In December, a city audit found that the police department has massively increased the amount of money it spends on overtime pay from fiscal year 2018-19 to fiscal year 2022-23. The department has repeatedly said overtime has gone up because the department is understaffed; it’s short about 500 officers from the recommended level in the city charter, which is just over 2,000.
That same audit, however, found troublesome signs of possible overtime fraud. Just a handful of officers, about 12 percent, accounted for almost a third of overtime hours, and record-keeping around how that overtime was approved was poor, the audit found.
That audit sparked a hearing last week in the city’s budget and appropriations committee, in which supervisors lambasted Assistant Chief David Lazar, as they did again today.
How so few officers managed to work so many hours was an issue District 10 Supervisor Shamann Walton drilled down on at today’s meeting.
During the COVID-19 pandemic, San Francisco’s Department of Human Resources loosened rules around how many overtime hours officers could work. Under the police union’s current contract, officers are ostensibly prohibited from working private security — so-called “10(b)” overtime — if they have taken a certain number of sick hours.
The rules are meant to reduce situations where officers call out sick and then work shifts as security guards the same day, which the audit found was common, despite the fact that these private security jobs are brokered through official SFPD channels.
The SFPD is apparently still waiving those rules about sick days and private security work.
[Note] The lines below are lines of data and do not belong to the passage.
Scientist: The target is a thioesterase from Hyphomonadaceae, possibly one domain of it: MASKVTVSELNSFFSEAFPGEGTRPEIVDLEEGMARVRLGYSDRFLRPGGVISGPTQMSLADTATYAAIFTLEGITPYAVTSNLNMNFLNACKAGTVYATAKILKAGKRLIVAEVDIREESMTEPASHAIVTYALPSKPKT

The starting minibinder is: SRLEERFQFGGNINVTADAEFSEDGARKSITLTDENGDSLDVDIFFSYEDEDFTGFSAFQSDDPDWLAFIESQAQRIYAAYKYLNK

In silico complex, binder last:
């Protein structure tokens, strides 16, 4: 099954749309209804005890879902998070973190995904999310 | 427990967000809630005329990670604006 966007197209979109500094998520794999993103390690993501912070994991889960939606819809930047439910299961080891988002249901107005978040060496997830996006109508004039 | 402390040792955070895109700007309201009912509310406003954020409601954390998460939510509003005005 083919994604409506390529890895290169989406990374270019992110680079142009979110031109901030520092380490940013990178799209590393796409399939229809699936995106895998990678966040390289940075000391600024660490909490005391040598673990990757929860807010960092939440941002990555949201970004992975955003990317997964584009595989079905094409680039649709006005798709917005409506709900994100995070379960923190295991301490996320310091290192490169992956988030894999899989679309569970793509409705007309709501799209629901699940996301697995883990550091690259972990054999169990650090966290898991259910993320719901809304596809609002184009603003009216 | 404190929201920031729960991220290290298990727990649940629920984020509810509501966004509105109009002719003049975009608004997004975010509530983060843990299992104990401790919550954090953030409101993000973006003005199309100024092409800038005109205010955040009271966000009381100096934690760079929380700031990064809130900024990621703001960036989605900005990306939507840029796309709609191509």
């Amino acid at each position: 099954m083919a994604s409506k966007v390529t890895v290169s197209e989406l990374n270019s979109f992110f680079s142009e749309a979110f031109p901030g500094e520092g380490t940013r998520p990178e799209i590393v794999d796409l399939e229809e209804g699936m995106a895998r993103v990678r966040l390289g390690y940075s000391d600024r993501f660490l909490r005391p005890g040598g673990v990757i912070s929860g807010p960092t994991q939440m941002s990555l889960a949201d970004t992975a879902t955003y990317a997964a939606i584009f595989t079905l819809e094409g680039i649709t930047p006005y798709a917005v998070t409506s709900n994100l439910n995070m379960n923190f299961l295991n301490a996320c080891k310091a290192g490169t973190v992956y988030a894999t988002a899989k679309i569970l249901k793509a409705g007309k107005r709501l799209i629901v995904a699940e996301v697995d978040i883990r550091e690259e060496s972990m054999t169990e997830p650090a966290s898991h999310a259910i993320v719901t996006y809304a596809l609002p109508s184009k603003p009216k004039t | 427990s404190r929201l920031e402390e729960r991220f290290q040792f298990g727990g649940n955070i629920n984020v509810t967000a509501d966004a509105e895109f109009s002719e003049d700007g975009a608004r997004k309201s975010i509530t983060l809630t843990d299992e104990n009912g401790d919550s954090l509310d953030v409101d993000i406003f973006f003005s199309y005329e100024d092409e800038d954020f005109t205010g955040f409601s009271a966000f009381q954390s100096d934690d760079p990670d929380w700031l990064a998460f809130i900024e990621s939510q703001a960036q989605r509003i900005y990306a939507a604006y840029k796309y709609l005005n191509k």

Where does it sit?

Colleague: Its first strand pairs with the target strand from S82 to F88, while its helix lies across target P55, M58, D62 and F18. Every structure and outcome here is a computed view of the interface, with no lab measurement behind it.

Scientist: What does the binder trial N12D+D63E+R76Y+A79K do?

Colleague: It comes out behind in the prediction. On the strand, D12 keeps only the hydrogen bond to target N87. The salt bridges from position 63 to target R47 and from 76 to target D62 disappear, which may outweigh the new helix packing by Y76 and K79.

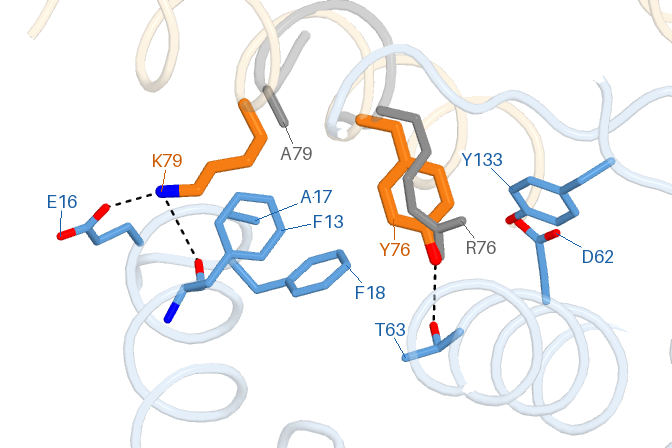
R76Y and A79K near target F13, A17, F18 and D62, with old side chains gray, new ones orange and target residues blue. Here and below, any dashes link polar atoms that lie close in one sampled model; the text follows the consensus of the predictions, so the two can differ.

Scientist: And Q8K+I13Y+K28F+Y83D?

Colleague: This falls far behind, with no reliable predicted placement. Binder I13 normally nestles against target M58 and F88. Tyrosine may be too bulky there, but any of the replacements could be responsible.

When asked during today’s meeting whether the HR department told the police department it could continue operating under those loosened rules, a representative from DHR said the rules had not been waived in the last fiscal year.
But during the meeting, after questioning from Walton, Lazar seemed to say that the department had kept waiving those rules anyway.
“Really, what happened is we never went back to the way we had it,” Lazar said.
Walton was one of two supervisors who voted against allocating overtime pay for the police department. District 9 Supervisor Jackie Fielder was the second.
“All of our city departments, all of our nonprofits, we tell them that they need to give us a budget, present it and stick to it,” Walton said. “And we try to hold everybody accountable but this department.”


Business as usual with new Mayor Lurie, who campaigned on anti corruption and transparency at City Hall). So did newbie supervisors Mahmood and Sauter. If this is what they meant by “collaboration” , SF taxpayers are NOT impressed. SFPD broke their own protocol and rules……for +5 years. Shame.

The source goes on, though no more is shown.